### Problem details
Output, exactly as written, the lines below starting at the line containing "Colleague: Predicted binding" and ending at the line containing "Colleague: This candidate". Drop the pictures and keep both end lines.

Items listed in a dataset
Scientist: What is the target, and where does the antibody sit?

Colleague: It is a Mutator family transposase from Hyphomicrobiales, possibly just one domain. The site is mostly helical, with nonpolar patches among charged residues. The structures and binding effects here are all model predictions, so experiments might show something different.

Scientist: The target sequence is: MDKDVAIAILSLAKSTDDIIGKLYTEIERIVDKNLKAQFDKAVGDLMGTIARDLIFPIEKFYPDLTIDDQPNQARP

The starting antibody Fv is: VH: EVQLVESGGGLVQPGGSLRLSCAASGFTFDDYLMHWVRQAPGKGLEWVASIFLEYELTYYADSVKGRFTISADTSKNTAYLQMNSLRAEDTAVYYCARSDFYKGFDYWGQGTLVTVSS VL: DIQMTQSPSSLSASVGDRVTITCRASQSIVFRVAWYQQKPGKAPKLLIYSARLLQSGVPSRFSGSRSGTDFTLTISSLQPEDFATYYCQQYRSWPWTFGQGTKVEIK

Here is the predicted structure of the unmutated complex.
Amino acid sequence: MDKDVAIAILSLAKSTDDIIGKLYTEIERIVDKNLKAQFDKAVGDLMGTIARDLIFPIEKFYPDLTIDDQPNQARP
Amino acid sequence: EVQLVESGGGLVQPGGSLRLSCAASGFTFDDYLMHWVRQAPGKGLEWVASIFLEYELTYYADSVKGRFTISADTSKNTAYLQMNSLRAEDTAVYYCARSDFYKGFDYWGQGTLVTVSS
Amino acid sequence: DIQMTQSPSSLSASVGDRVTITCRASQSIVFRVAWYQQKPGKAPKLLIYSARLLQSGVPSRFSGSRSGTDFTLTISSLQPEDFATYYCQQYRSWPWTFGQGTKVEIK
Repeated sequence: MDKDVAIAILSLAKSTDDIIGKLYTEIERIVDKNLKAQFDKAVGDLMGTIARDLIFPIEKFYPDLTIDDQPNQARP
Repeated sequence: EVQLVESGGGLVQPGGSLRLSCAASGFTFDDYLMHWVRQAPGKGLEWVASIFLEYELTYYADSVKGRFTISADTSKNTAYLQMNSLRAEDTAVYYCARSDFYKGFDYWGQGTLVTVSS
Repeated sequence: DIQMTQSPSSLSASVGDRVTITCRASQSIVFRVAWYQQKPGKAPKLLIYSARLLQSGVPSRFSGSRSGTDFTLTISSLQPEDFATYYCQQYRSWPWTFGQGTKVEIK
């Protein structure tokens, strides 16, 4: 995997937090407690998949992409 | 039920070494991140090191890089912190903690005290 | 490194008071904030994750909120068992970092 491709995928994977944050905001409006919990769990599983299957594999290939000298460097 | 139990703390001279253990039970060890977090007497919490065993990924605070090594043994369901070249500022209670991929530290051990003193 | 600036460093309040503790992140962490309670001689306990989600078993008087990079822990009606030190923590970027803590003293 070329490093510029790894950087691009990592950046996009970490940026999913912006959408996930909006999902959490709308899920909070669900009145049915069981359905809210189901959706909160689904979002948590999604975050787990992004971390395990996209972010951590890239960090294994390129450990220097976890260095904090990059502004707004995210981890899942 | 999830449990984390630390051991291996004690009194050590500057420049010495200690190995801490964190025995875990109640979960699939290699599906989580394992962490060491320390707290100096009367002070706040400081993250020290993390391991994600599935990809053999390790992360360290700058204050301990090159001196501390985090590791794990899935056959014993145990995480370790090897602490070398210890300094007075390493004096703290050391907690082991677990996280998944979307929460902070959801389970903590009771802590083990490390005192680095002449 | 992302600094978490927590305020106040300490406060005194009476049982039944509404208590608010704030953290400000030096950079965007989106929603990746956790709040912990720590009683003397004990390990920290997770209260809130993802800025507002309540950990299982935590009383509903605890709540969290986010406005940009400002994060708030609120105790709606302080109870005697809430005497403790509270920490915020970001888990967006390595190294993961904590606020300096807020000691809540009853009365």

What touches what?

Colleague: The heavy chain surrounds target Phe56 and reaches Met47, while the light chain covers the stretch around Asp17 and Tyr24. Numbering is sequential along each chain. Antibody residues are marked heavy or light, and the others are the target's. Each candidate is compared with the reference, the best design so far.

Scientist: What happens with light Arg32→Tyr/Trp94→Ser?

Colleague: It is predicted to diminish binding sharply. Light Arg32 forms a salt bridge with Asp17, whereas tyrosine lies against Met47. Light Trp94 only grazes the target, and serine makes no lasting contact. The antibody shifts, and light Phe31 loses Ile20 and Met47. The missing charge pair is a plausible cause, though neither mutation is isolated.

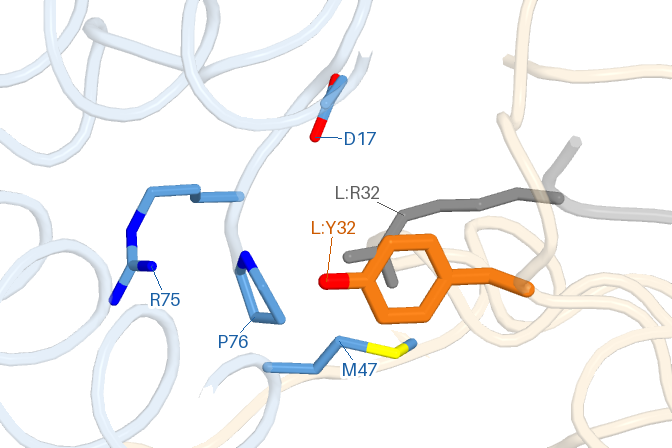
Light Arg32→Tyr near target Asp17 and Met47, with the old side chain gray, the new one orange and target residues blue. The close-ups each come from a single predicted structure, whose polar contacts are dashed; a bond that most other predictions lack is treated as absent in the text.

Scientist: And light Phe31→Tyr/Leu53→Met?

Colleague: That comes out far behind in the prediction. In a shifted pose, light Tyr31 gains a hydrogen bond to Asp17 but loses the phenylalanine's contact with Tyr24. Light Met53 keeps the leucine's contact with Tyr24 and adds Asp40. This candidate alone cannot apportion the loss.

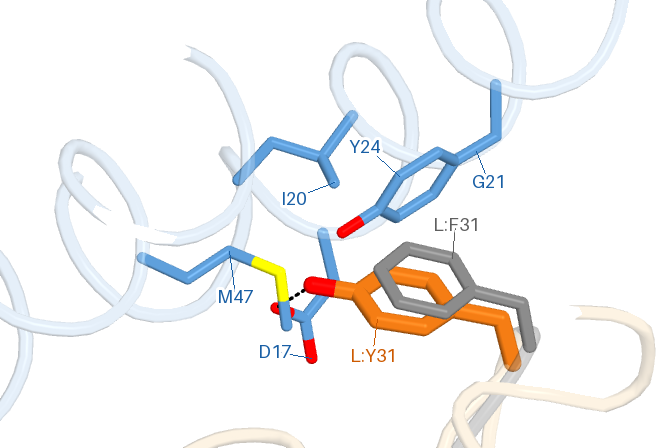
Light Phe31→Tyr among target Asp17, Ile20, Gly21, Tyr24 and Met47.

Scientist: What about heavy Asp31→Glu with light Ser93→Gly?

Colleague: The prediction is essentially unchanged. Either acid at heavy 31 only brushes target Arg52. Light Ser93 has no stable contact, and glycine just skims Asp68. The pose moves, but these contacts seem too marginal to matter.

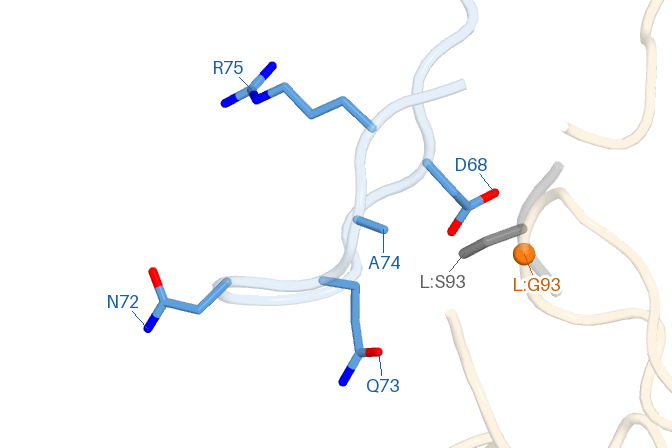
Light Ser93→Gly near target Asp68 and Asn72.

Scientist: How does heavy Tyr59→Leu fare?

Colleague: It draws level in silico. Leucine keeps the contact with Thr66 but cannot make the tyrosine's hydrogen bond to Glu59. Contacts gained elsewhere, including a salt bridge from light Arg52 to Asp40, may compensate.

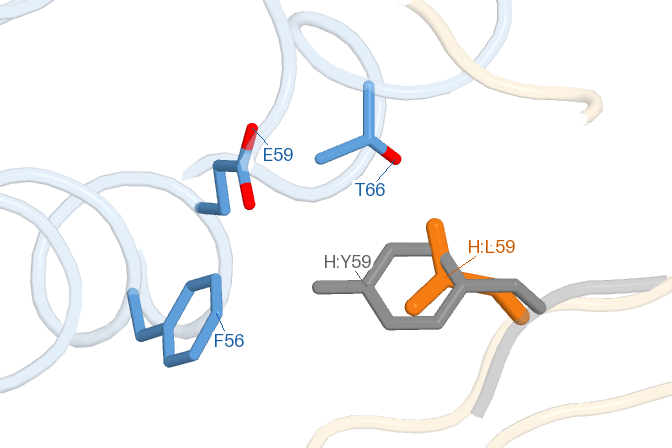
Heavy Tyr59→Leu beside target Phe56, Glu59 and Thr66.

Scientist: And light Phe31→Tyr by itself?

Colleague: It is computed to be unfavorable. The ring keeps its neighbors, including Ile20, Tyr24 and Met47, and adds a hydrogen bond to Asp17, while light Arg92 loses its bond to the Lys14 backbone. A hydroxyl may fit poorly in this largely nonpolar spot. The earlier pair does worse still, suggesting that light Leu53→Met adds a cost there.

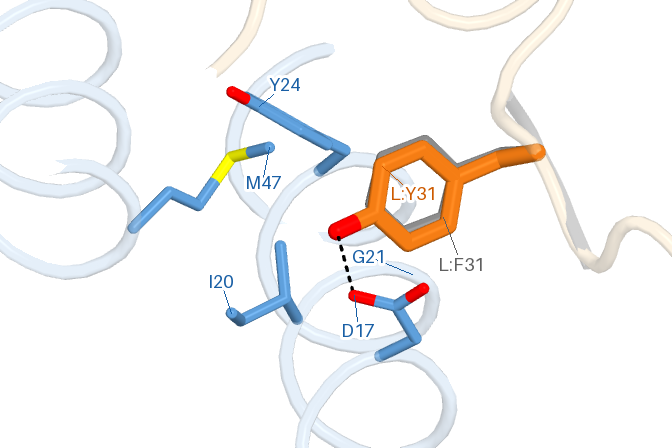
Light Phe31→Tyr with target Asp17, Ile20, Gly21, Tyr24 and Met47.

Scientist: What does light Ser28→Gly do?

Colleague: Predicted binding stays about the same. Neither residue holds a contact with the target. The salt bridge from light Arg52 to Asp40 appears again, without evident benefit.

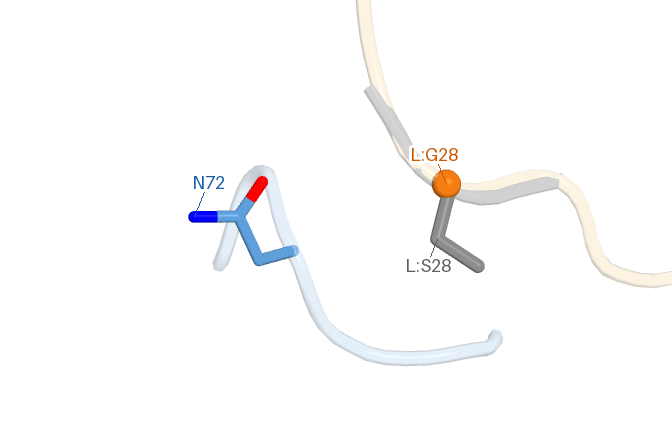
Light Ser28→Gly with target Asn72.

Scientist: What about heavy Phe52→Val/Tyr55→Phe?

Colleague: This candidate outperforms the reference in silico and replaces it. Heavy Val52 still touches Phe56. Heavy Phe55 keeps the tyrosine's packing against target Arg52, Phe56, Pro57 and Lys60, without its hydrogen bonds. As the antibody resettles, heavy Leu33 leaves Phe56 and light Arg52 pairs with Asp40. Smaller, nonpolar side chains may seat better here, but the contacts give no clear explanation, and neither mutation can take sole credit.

---

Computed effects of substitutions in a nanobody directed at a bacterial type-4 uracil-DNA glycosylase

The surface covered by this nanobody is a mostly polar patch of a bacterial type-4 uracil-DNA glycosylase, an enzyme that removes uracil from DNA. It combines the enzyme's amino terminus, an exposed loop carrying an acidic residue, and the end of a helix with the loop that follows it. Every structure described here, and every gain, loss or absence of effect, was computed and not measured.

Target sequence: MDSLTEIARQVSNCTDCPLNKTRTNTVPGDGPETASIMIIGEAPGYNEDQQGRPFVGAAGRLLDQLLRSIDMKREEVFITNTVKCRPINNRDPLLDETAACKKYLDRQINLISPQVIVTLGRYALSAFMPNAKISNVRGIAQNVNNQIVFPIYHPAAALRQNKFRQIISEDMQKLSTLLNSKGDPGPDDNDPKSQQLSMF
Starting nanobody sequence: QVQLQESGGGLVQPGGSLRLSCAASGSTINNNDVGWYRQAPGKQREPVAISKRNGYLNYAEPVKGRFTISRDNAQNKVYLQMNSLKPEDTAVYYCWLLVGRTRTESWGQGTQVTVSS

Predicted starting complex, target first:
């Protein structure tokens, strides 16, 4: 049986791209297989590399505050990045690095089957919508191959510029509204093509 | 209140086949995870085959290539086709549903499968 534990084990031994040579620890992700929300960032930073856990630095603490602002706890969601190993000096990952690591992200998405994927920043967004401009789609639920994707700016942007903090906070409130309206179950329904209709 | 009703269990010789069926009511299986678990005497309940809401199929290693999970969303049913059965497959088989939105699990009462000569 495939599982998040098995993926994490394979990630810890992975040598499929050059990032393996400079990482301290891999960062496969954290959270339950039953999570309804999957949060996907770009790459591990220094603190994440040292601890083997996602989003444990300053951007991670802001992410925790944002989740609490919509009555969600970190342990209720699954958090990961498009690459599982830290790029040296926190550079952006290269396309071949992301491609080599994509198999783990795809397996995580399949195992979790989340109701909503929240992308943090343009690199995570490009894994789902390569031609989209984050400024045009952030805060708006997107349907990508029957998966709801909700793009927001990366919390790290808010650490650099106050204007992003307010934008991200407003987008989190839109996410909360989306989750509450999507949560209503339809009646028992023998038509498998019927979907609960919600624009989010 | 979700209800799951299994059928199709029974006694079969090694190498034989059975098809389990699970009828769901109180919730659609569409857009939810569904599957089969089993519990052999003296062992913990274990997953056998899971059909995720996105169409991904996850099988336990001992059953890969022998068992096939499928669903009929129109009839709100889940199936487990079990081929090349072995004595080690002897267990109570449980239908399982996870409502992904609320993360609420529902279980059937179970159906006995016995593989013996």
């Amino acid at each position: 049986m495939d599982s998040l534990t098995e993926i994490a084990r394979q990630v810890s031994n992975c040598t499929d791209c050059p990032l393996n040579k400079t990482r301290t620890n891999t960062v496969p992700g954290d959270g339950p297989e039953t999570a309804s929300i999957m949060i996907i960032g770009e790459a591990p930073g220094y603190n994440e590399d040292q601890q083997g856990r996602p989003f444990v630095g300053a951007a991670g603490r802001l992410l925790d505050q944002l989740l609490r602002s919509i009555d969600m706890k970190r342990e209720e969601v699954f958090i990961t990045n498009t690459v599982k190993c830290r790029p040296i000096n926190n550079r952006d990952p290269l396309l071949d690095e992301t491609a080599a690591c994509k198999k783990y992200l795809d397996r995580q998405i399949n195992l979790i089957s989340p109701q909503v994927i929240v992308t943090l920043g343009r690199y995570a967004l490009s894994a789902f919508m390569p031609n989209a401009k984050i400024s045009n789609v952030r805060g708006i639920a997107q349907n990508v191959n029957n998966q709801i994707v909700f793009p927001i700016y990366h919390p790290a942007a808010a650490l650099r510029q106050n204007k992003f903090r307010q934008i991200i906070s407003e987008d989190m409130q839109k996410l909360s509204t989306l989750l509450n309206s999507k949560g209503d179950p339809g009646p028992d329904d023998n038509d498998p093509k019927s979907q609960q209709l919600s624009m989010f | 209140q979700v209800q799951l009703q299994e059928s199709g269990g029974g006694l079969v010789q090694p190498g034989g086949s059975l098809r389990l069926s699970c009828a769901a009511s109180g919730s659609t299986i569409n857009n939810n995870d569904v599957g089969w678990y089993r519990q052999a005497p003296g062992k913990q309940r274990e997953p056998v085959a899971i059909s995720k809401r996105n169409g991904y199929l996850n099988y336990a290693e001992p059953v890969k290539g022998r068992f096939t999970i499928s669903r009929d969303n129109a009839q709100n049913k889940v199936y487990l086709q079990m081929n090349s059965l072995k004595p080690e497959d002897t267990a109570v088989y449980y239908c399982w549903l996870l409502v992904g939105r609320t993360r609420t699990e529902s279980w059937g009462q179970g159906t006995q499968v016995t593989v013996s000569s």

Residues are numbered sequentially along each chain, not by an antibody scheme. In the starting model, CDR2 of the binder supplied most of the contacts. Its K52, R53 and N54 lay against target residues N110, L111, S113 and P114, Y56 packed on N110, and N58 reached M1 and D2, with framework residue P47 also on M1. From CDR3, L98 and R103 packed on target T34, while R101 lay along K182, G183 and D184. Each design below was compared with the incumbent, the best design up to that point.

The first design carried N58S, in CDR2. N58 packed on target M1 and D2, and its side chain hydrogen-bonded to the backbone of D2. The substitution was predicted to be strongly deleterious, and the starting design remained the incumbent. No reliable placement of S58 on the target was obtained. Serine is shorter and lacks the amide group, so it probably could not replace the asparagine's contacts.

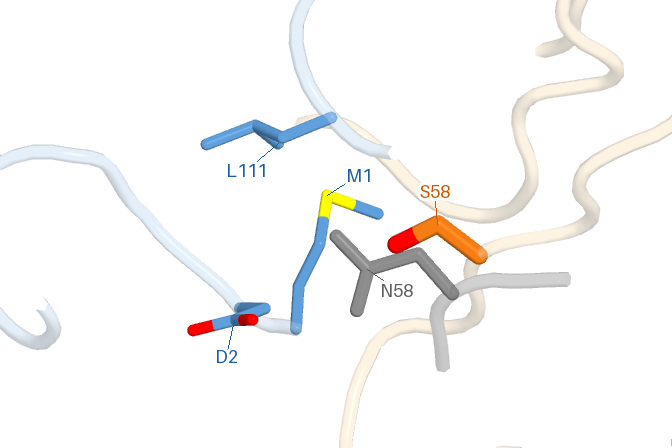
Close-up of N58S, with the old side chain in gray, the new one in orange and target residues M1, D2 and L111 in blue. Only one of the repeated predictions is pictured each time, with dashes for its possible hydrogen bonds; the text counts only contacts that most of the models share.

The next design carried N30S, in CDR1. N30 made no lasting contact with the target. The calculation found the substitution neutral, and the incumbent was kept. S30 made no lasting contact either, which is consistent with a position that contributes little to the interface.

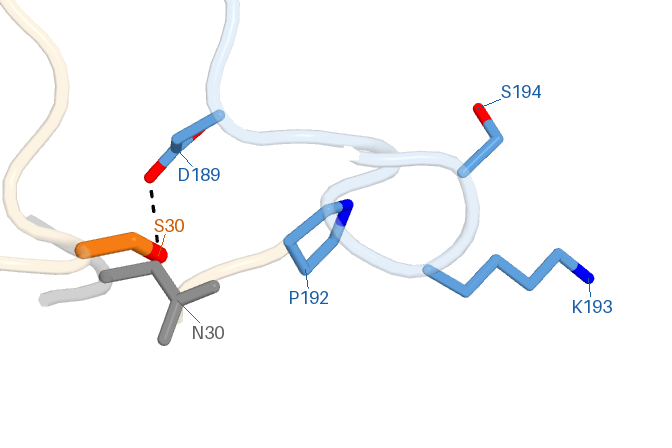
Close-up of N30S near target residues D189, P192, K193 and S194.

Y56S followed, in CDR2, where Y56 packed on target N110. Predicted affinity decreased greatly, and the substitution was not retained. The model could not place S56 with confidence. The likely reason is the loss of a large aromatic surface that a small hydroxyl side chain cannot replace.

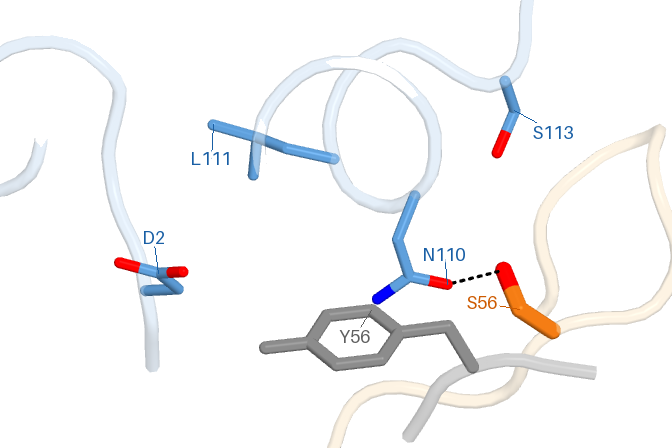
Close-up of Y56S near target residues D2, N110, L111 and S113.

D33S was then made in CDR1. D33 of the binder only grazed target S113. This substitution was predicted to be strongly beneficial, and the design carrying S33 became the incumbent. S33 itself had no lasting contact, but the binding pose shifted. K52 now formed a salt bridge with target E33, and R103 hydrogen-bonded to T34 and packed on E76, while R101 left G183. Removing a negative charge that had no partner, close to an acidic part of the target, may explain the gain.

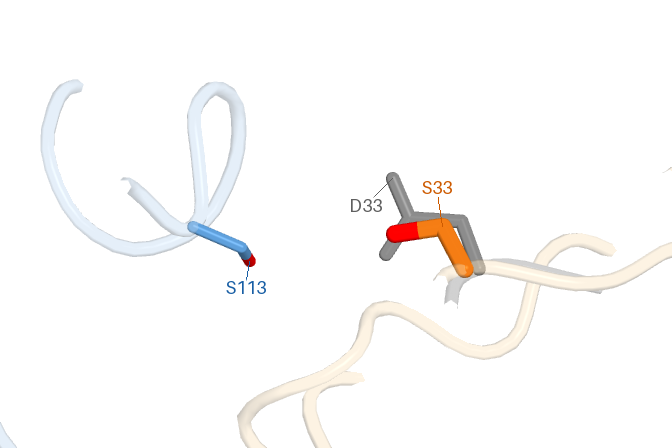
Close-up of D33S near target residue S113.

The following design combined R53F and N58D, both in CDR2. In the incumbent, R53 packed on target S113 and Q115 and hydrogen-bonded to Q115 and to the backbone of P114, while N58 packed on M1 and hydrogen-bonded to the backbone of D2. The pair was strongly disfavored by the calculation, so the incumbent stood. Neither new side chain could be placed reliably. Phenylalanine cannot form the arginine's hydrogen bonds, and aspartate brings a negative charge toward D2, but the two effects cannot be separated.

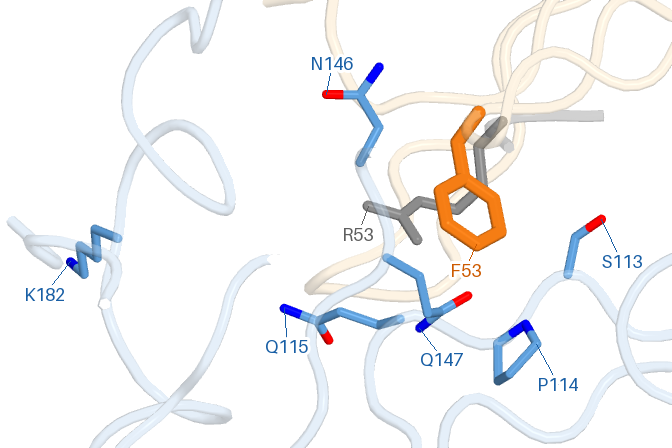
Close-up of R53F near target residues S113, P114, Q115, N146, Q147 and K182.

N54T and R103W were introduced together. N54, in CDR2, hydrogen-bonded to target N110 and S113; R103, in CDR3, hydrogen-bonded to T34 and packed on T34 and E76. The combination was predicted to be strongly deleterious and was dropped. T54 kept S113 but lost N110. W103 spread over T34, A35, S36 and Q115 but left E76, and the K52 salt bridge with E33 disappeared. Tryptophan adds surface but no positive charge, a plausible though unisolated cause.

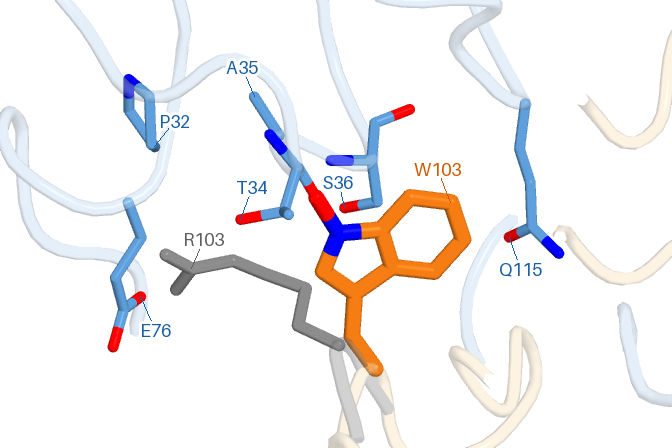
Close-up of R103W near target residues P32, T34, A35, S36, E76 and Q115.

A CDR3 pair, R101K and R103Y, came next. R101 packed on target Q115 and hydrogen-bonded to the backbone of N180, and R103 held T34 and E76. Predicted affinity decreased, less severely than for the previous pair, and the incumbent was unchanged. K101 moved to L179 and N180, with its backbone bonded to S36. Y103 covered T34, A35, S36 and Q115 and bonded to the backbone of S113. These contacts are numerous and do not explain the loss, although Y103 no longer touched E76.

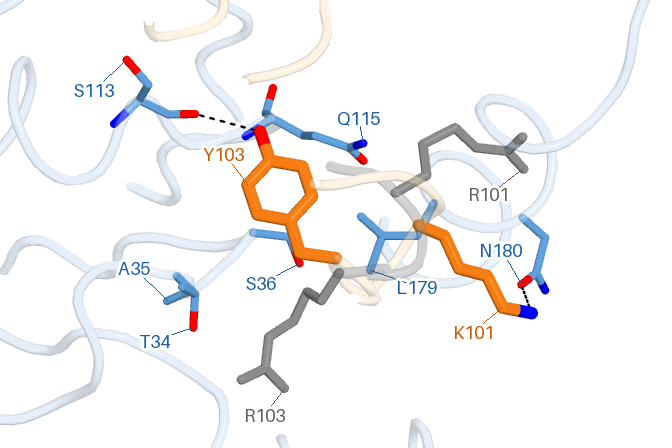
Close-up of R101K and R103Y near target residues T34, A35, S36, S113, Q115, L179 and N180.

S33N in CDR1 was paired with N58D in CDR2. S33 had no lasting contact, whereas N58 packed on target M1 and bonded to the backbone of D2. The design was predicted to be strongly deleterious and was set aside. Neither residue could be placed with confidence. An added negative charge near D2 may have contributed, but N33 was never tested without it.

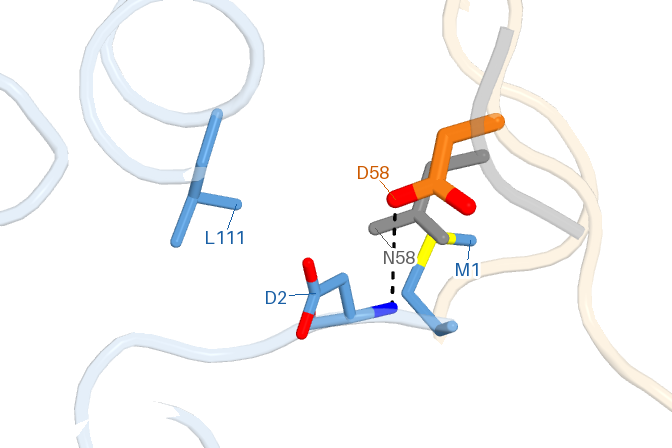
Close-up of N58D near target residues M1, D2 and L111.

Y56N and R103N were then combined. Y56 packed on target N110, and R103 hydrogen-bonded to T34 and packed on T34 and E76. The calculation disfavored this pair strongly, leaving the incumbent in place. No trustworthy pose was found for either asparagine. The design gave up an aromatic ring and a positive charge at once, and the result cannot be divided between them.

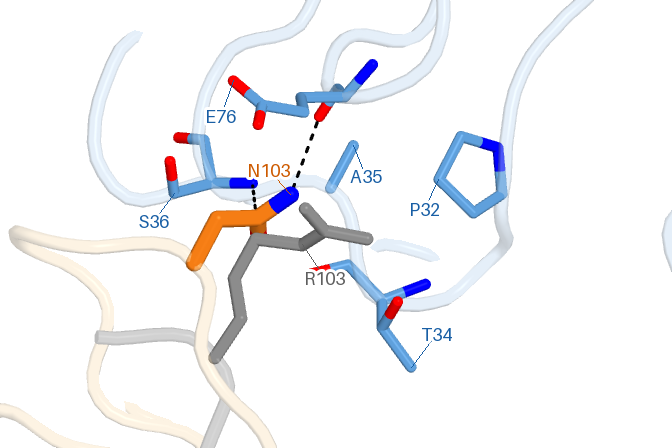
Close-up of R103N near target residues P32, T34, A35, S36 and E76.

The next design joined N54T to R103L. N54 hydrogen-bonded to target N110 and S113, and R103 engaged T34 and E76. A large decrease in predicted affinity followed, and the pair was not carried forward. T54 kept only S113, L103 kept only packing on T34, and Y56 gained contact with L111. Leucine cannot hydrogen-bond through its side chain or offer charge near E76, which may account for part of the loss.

### Answer box
Colleague: Predicted binding stays about the same. Neither residue holds a contact with the target. The salt bridge from light Arg52 to Asp40 appears again, without evident benefit.

Light Ser28→Gly with target Asn72.

Scientist: What about heavy Phe52→Val/Tyr55→Phe?

Colleague: This candidate outperforms the reference in silico and replaces it. Heavy Val52 still touches Phe56. Heavy Phe55 keeps the tyrosine's packing against target Arg52, Phe56, Pro57 and Lys60, without its hydrogen bonds. As the antibody resettles, heavy Leu33 leaves Phe56 and light Arg52 pairs with Asp40. Smaller, nonpolar side chains may seat better here, but the contacts give no clear explanation, and neither mutation can take sole credit.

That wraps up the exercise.